I find myself less ambivalent by the second and third trimesters, particularly as the point of viability is reached. I think after three months most women know they're pregnant and if you haven't made up your mind by that point, it seems unfair to kill a being that can feel pain and take on the characteristics of life outside the womb.

But tragedy though it is, I wouldn't make it illegal because, if nothing else, it's not going to stop abortions. They've always been around and they'll always be around so long as women get pregnant.

And when it comes to the first trimester, the question of whether or not we should privilege the life of what are, admittedly, a handful of cells over the life of a full grown woman who may suffer irreparable harm because of pregnancy becomes much more difficult for me.

For the most part, I prefer to work for the adoption of a generous welfare state that allows women more choices than the other/or they have now. Indeed, for all the pro-choice/pro-life rhetoric, there's a lot on both sides that disturbs me.

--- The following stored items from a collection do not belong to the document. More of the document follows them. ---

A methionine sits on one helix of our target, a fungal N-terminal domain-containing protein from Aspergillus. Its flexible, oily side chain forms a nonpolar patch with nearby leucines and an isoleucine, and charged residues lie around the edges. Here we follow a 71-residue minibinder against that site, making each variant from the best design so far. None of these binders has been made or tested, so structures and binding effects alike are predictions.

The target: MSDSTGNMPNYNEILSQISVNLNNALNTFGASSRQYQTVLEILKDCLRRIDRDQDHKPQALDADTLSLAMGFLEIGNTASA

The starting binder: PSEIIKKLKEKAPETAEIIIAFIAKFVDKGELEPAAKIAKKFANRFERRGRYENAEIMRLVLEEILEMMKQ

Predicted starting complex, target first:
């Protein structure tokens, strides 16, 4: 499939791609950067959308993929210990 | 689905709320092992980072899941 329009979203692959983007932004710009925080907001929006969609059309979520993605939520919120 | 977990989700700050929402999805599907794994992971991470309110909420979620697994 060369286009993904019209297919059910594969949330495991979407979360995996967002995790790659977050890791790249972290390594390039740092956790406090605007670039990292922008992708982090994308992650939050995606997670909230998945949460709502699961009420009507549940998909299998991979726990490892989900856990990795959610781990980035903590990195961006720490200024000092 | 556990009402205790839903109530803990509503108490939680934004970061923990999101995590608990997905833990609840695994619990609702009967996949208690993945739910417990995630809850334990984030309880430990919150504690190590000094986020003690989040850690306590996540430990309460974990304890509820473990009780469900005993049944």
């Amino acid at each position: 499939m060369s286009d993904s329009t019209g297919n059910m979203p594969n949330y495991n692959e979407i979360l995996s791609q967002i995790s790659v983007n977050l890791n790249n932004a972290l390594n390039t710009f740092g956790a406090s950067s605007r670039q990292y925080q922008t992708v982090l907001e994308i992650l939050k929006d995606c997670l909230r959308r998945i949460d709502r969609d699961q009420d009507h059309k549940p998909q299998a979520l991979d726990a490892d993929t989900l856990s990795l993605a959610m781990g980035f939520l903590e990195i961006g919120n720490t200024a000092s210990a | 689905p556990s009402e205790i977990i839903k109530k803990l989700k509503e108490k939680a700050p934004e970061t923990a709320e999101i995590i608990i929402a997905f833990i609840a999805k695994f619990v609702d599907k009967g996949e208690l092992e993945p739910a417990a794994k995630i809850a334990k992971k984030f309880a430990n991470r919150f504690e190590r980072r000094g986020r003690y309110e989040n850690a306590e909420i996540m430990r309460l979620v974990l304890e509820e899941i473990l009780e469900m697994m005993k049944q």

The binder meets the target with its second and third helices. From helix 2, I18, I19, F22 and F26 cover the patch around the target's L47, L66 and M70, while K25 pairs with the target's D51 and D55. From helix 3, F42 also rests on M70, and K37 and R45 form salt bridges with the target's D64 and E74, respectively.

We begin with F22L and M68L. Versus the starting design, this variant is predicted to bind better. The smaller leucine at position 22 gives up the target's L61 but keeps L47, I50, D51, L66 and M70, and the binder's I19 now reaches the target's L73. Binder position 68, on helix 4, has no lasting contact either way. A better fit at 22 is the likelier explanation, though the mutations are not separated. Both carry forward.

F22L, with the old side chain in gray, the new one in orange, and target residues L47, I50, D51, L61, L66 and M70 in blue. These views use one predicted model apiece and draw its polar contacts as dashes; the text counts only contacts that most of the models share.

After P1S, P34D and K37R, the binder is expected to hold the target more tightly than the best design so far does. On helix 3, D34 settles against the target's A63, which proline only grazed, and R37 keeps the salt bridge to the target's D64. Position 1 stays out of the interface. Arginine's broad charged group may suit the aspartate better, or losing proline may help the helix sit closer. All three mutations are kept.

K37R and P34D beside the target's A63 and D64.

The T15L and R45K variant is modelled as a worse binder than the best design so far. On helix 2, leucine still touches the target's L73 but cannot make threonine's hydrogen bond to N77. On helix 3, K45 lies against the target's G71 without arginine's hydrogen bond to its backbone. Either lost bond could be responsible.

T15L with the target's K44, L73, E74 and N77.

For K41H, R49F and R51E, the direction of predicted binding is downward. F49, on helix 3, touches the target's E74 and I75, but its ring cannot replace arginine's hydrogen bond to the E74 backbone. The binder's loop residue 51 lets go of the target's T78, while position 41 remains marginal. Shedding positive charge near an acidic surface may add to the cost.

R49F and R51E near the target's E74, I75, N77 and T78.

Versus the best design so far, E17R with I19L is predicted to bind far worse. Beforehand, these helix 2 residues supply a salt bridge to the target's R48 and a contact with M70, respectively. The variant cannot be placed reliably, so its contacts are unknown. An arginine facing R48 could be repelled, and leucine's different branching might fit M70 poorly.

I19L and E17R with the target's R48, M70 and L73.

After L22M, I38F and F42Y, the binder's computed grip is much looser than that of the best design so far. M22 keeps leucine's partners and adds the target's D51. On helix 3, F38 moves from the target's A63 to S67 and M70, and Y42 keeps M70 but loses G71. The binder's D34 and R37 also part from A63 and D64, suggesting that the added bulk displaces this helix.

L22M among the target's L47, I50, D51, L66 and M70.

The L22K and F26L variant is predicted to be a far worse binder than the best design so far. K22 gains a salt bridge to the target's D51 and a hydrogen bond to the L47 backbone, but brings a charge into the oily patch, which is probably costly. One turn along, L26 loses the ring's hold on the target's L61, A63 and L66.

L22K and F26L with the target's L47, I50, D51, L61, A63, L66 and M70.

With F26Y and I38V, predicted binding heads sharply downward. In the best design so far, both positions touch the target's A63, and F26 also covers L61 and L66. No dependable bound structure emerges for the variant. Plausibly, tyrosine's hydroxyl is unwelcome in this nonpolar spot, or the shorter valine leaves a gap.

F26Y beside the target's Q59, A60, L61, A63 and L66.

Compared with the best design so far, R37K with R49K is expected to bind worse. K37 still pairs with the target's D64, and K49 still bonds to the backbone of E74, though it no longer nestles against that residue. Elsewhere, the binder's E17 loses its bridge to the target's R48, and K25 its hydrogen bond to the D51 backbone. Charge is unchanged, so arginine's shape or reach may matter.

Much of the pro-life movement lacks mercy, or fails to recognize that their attempts at mercy (which are helpful), such as crisis pregnancy centers which provide clothes and cribs, are woefully inadequate to meet the life long needs a baby will entail. And so many (not all) are aligned with economic policies that make women who might otherwise keep their babies abort them because they can't afford to keep them.

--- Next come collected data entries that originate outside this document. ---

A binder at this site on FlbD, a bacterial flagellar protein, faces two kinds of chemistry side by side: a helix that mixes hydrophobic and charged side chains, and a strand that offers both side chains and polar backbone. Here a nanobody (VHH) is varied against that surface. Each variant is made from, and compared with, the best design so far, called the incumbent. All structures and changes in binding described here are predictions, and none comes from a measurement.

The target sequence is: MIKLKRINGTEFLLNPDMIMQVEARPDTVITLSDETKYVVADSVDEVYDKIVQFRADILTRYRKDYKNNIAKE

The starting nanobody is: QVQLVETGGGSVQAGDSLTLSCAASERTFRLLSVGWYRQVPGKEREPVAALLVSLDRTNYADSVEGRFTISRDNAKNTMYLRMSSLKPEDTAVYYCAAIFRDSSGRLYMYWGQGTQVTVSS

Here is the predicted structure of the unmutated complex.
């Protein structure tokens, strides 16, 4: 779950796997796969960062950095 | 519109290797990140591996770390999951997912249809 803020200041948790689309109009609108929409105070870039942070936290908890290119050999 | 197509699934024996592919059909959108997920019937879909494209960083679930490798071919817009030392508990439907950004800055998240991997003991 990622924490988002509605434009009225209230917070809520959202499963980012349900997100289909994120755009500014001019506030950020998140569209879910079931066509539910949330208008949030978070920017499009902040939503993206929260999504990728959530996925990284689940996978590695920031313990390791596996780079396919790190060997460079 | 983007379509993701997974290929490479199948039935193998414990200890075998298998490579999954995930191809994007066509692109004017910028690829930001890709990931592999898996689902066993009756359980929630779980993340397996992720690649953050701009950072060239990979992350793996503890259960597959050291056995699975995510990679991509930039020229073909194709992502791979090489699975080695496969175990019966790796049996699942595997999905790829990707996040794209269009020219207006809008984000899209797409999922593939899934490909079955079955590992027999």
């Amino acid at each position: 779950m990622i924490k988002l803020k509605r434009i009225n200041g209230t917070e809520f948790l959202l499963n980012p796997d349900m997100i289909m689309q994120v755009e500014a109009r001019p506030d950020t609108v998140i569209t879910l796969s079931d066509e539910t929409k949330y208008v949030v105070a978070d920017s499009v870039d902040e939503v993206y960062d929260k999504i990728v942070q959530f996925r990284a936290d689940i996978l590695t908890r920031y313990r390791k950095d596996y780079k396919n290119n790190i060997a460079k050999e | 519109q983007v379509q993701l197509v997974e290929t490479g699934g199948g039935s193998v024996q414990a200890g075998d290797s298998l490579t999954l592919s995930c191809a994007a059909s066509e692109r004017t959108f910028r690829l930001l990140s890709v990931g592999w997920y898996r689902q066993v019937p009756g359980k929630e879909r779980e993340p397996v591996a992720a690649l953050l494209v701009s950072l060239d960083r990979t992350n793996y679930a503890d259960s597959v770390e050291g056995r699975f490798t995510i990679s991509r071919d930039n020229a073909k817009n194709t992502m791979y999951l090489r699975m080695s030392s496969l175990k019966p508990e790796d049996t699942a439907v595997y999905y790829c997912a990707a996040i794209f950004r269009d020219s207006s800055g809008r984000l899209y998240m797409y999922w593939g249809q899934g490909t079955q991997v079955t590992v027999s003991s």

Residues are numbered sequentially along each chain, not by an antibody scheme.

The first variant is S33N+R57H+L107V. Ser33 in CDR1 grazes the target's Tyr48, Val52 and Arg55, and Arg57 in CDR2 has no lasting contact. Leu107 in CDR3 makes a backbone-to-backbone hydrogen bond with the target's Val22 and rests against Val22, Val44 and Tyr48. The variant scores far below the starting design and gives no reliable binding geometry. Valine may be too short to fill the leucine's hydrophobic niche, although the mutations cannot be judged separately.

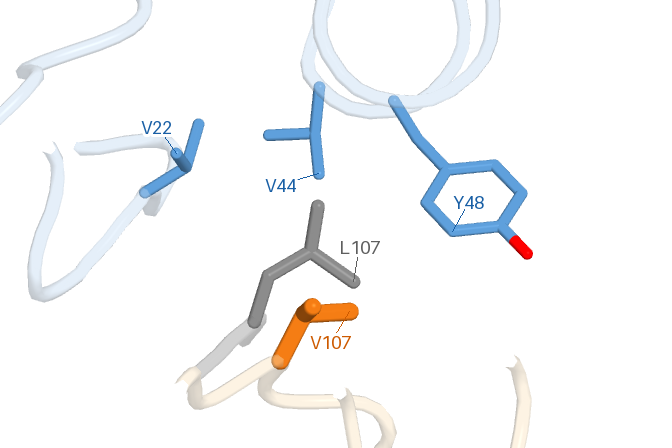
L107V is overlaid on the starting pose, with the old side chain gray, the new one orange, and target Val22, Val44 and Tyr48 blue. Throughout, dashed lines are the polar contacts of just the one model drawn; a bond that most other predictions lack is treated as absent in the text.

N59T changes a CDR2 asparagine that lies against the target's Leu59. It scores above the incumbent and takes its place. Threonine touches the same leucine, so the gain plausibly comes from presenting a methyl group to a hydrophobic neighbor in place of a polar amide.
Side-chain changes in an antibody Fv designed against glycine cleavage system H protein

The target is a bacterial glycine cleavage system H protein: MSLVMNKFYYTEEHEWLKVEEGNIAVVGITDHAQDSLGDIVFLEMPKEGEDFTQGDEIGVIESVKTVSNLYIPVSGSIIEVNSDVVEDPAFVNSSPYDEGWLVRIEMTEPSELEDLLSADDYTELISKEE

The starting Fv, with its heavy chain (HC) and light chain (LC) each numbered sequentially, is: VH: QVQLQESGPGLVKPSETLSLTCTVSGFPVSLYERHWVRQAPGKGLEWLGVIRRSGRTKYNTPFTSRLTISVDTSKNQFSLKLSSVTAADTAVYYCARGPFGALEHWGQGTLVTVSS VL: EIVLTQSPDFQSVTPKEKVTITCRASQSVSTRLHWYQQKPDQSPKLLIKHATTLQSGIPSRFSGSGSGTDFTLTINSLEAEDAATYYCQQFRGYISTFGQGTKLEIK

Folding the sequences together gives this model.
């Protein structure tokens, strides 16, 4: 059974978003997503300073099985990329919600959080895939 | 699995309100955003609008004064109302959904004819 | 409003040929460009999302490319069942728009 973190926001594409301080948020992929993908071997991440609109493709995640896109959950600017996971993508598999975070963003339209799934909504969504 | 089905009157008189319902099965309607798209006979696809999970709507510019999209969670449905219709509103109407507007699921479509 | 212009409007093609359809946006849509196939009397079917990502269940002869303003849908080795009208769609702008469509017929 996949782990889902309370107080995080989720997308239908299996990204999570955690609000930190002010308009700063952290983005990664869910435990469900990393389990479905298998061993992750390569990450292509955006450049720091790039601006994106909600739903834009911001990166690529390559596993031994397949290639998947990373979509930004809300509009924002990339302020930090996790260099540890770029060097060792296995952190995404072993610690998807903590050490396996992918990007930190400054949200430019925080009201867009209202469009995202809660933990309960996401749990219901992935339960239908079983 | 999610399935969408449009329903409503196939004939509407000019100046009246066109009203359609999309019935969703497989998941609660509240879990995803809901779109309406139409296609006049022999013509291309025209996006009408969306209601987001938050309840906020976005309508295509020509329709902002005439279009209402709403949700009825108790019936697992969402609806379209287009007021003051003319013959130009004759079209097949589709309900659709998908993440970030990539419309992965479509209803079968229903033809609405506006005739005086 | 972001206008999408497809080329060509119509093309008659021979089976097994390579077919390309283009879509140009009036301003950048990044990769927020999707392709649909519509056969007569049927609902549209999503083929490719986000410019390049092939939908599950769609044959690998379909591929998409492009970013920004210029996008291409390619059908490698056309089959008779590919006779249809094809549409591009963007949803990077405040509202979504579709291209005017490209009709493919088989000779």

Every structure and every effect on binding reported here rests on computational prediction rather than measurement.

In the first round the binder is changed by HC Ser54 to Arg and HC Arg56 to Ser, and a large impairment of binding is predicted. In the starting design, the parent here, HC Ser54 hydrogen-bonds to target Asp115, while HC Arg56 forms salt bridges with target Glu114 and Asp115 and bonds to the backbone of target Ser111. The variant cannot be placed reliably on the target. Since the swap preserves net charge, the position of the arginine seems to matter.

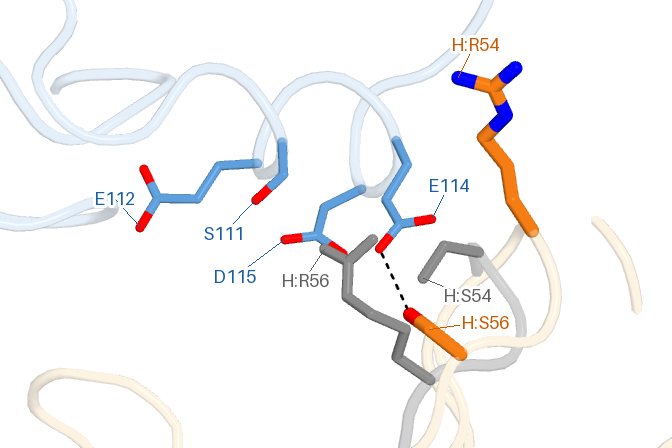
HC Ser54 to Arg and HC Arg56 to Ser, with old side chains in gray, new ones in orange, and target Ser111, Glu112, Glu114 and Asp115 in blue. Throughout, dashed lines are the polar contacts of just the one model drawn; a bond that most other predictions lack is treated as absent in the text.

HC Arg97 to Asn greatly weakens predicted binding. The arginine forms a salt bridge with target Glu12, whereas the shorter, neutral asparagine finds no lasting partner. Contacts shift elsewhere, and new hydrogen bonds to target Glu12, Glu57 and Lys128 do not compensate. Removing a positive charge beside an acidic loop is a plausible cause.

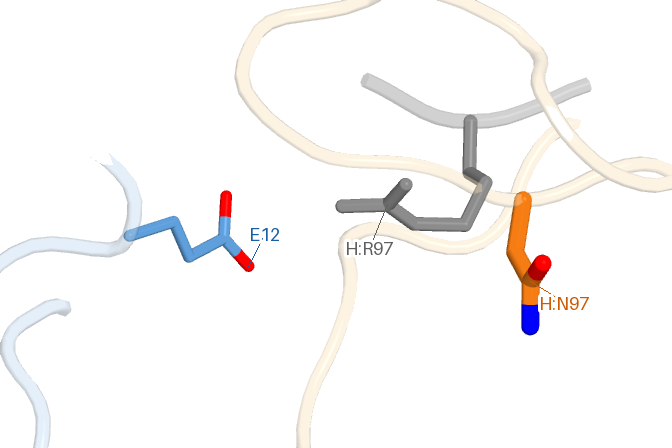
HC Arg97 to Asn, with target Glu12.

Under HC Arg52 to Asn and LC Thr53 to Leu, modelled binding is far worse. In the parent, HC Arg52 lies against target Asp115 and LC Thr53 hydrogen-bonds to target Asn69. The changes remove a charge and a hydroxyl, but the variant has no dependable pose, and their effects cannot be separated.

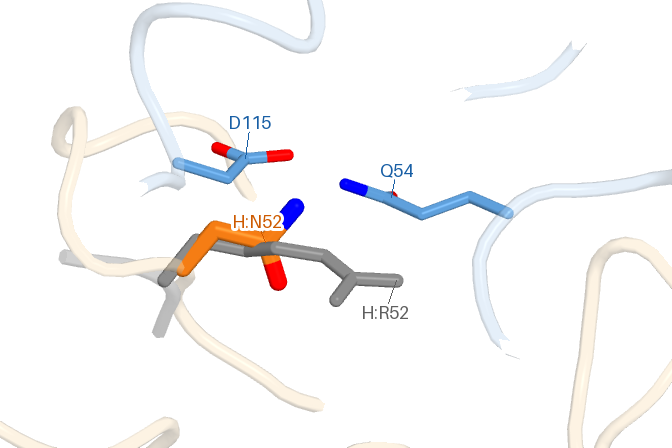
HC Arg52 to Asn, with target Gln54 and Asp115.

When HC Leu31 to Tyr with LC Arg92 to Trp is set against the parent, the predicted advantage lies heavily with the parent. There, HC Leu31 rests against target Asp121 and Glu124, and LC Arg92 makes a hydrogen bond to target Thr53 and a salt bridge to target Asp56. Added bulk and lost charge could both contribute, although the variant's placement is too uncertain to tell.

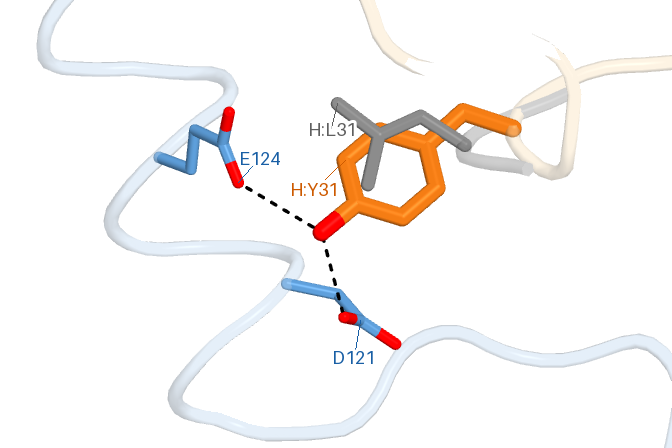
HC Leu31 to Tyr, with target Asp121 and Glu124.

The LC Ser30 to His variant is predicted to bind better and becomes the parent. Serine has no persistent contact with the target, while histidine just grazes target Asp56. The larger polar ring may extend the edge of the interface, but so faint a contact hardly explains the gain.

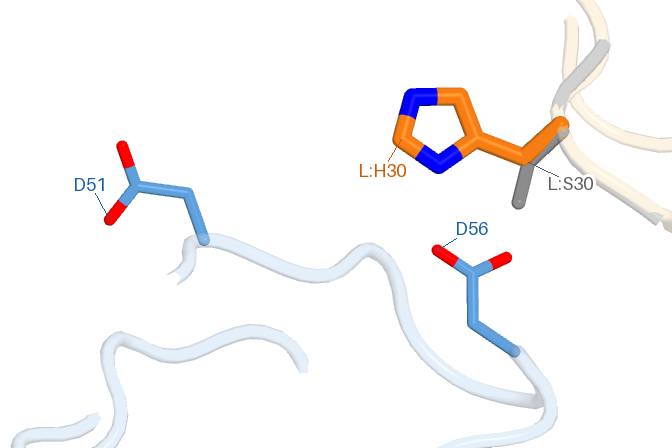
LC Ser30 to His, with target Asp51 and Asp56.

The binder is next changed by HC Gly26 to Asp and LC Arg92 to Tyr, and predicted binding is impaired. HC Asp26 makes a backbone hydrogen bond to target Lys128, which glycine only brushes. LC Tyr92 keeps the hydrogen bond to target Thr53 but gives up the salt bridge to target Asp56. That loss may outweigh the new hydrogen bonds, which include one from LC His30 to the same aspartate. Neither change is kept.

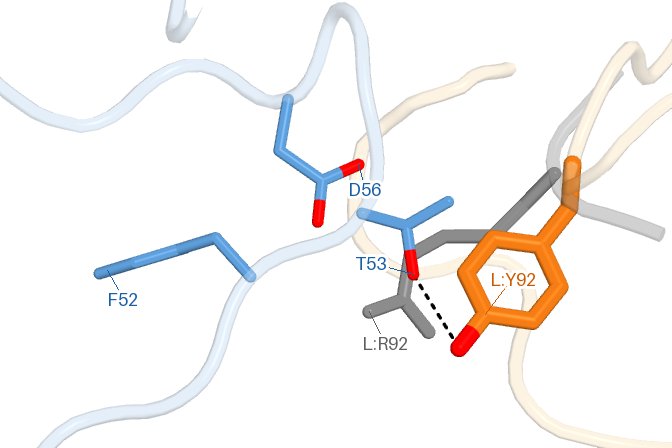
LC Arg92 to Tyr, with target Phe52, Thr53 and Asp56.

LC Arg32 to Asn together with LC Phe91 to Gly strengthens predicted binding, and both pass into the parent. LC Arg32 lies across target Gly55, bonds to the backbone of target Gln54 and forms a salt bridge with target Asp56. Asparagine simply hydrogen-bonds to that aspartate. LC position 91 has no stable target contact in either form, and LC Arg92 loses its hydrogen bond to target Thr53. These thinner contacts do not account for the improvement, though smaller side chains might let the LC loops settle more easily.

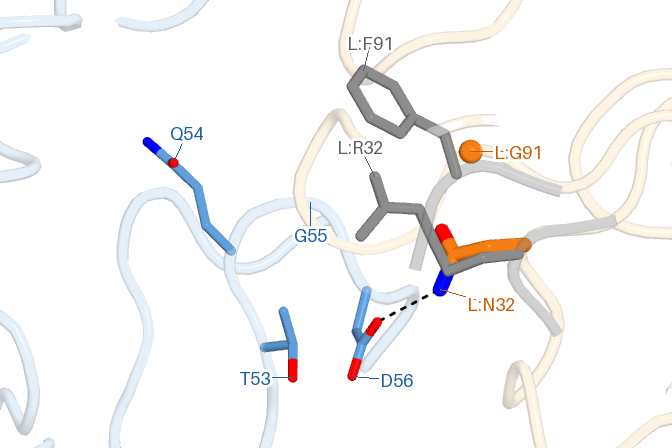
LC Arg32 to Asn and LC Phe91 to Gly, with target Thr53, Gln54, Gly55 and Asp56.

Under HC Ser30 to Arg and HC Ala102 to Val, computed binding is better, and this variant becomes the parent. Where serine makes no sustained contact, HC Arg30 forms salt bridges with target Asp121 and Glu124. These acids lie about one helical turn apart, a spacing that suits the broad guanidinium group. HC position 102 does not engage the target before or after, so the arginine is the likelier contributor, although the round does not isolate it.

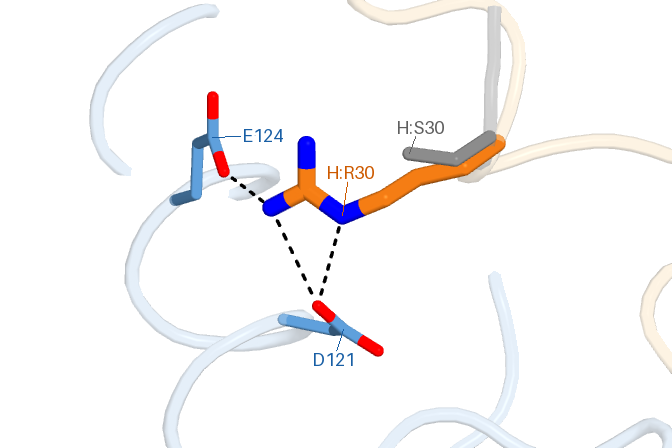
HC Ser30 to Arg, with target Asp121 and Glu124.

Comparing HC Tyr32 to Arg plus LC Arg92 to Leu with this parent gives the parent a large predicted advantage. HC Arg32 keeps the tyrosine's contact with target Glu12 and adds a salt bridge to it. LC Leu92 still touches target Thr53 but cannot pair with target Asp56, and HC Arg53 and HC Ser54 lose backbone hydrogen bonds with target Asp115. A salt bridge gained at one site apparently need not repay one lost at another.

Yet, having middle-class white women and men help African-American women kill their unborn children always has a creepy eugenics feel to me, even though I know their intent is to help. And I'm very sympathetic to the argument that killing life inside the womb can make us more comfortable with killing those vulnerable outside of it (not that there hasn't been a point in human history where we've been really all that uncomfortable as any daily headline will attest).

Makes me always think of the ending scene in that brilliant movie, Citizen Ruth, where Ruth climbs out the window of the abortion clinic to go off on her own way while pro-life and pro-choice demonstrators shout at each other, unaware that the woman who started the yelling match is running from them both.

So, it was the proverbial breath of fresh air to read the article linked above in AlterNet today. It talked about "a new approach to abortion counseling [that] supports women who choose the procedure while letting them tell the complicated, emotional truth about the experience."

Abortion is complicated. And for this person standing in the middle, I'm always glad to hear someone on either side step down from the soap box and admit that it is.